Search the material for the string "PadR", then return every line where it is found.

• Records to use
=-=-=-=-=
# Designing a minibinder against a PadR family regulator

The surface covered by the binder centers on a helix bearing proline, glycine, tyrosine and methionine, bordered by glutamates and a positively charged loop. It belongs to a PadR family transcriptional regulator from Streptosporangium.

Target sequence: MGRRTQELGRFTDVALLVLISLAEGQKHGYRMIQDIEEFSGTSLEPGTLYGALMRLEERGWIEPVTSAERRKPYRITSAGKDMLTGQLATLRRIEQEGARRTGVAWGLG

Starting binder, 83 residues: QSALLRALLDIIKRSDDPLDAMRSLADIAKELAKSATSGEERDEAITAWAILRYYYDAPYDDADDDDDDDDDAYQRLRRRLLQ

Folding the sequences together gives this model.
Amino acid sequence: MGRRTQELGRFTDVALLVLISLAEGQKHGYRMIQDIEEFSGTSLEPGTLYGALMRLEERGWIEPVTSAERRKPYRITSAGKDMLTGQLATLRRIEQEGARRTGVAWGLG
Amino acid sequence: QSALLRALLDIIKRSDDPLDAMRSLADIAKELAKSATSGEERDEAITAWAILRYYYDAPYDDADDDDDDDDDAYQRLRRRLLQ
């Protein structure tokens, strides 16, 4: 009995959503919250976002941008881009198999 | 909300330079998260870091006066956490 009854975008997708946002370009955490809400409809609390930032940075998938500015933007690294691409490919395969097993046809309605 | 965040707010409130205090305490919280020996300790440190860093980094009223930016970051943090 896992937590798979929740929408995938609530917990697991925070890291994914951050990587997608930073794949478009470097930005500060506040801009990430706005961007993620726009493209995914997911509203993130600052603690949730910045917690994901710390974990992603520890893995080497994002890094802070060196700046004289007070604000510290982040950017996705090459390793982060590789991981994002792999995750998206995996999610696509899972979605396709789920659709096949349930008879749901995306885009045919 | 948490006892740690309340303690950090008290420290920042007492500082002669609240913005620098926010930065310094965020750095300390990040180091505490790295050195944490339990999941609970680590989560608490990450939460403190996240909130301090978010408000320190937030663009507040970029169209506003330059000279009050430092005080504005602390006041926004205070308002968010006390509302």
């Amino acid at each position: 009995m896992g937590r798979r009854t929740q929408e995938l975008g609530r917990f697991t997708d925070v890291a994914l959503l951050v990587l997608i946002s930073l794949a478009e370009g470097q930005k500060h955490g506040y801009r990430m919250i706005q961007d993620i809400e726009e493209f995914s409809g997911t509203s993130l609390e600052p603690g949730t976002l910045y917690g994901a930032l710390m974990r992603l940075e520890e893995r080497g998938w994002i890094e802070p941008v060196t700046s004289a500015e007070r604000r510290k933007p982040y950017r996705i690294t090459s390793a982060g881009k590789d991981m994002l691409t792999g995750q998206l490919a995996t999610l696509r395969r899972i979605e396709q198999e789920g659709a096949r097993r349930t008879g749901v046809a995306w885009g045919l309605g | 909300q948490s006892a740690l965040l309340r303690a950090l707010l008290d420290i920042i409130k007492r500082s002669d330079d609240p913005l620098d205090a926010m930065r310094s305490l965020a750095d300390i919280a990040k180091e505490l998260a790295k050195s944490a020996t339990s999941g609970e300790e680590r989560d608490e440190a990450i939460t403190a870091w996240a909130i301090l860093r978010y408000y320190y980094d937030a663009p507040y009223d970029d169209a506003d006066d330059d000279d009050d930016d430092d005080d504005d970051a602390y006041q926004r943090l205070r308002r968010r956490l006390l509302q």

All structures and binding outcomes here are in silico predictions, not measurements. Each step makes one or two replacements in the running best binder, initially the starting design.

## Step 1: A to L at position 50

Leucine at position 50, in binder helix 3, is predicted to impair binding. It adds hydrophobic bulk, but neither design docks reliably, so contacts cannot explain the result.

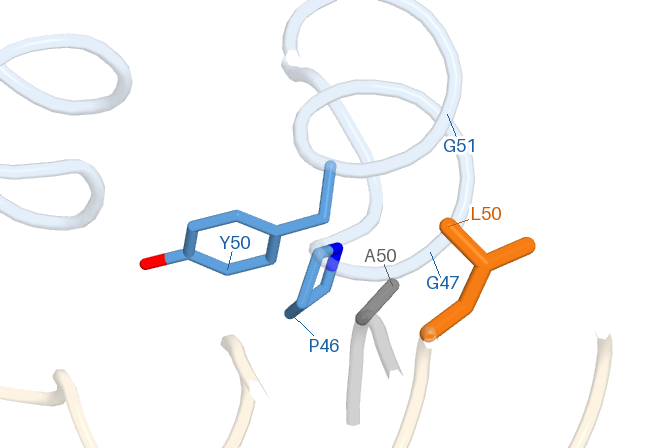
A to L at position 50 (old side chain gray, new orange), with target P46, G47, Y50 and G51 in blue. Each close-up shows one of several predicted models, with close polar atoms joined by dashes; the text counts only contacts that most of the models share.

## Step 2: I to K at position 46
=-=-=-=-=
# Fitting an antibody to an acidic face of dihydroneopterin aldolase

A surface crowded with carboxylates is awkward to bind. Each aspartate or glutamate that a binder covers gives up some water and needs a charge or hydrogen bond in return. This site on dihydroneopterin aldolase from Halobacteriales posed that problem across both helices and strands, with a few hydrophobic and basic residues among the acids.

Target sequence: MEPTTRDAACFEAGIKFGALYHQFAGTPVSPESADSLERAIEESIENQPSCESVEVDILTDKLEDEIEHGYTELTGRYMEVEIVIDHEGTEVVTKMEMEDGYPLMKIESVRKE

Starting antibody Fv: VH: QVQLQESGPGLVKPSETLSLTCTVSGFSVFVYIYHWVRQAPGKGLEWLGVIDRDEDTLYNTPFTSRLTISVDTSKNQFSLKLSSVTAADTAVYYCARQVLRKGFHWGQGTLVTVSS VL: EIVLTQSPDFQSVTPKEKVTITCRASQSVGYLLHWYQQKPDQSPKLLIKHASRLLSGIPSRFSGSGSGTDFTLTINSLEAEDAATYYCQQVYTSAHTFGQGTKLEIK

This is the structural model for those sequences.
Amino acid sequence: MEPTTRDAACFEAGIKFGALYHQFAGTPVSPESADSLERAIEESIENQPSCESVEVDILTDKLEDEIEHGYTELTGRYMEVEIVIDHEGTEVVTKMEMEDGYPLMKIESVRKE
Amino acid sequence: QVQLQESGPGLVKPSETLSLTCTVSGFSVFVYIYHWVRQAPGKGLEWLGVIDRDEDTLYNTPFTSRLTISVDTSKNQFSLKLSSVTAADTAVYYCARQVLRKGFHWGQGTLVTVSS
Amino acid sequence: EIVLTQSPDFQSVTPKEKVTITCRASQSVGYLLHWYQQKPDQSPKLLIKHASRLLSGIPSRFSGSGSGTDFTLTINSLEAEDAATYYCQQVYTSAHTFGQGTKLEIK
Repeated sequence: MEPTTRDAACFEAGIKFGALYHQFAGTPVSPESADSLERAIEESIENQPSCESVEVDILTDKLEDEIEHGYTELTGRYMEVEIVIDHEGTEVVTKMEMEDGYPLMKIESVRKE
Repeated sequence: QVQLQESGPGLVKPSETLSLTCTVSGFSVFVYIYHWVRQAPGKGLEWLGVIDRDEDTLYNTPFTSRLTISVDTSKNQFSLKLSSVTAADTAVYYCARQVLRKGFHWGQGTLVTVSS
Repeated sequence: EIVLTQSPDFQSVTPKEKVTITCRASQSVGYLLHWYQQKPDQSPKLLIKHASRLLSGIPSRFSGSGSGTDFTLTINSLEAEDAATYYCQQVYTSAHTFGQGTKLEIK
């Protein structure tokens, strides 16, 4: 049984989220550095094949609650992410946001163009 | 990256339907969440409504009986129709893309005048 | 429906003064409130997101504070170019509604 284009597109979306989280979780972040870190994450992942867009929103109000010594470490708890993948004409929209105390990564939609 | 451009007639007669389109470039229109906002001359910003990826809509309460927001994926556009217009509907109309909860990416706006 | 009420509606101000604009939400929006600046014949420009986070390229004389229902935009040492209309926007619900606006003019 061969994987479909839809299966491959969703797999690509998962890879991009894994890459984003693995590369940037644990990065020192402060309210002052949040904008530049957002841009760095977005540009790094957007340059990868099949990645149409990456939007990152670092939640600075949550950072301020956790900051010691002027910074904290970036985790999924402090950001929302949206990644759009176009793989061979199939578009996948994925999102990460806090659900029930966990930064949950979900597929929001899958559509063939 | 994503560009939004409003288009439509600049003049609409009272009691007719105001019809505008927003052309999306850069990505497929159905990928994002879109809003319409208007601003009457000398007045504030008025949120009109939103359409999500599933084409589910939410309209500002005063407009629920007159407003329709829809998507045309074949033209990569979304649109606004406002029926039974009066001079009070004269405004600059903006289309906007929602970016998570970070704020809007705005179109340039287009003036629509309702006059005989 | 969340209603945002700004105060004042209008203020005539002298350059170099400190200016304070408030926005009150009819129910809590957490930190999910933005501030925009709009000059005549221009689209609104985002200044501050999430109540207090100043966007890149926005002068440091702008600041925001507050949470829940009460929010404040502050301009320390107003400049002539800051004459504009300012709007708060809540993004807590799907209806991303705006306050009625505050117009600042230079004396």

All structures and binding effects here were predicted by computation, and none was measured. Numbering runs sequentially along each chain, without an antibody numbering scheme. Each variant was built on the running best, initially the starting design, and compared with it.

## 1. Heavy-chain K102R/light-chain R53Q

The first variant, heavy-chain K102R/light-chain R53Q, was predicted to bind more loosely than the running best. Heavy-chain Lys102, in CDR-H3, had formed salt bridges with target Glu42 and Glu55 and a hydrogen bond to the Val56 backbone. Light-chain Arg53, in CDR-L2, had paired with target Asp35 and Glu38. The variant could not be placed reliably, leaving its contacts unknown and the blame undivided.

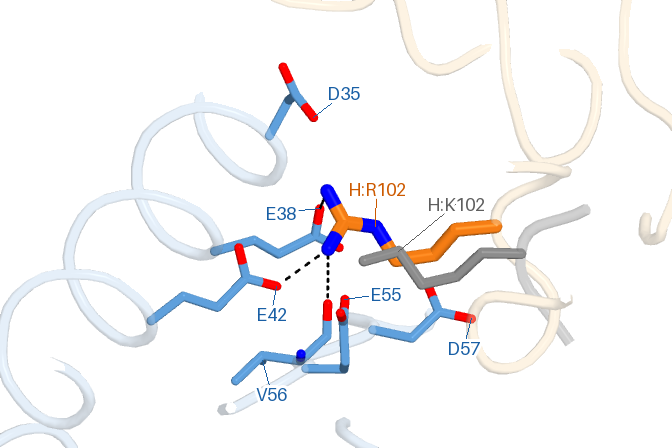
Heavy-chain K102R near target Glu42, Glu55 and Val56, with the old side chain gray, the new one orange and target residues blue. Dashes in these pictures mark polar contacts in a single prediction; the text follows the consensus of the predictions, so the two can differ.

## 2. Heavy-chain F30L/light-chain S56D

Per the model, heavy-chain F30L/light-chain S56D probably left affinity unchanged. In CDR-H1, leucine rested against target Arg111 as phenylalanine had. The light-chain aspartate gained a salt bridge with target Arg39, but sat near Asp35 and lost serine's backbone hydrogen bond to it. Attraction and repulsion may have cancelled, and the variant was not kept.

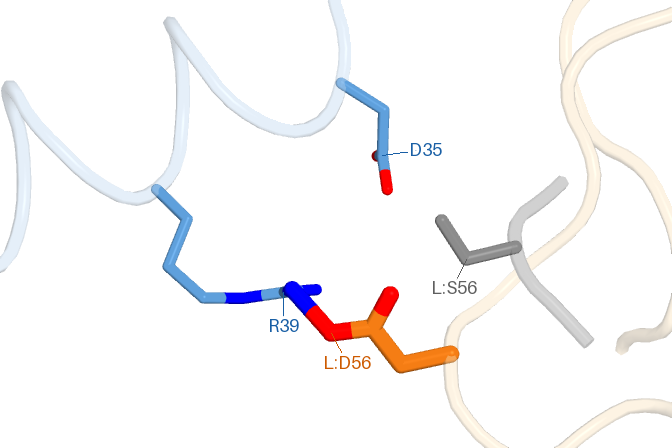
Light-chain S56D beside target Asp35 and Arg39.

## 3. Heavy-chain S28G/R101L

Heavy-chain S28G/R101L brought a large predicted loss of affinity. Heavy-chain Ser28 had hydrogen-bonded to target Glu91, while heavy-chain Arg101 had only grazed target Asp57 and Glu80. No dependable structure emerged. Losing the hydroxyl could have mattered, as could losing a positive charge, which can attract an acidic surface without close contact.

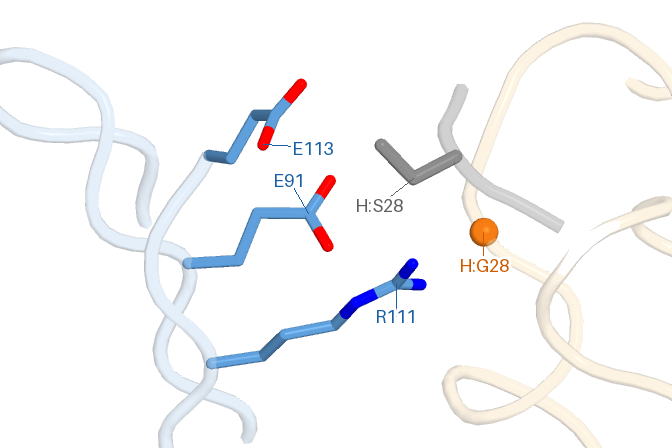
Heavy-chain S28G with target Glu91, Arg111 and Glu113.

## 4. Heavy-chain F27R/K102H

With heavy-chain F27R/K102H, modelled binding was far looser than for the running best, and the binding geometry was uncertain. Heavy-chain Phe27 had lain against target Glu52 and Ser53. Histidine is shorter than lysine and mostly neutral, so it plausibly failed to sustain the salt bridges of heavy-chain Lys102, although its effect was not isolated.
=-=-=-=-=
• Task answer
# Designing a minibinder against a PadR family regulator
The surface covered by the binder centers on a helix bearing proline, glycine, tyrosine and methionine, bordered by glutamates and a positively charged loop. It belongs to a PadR family transcriptional regulator from Streptosporangium.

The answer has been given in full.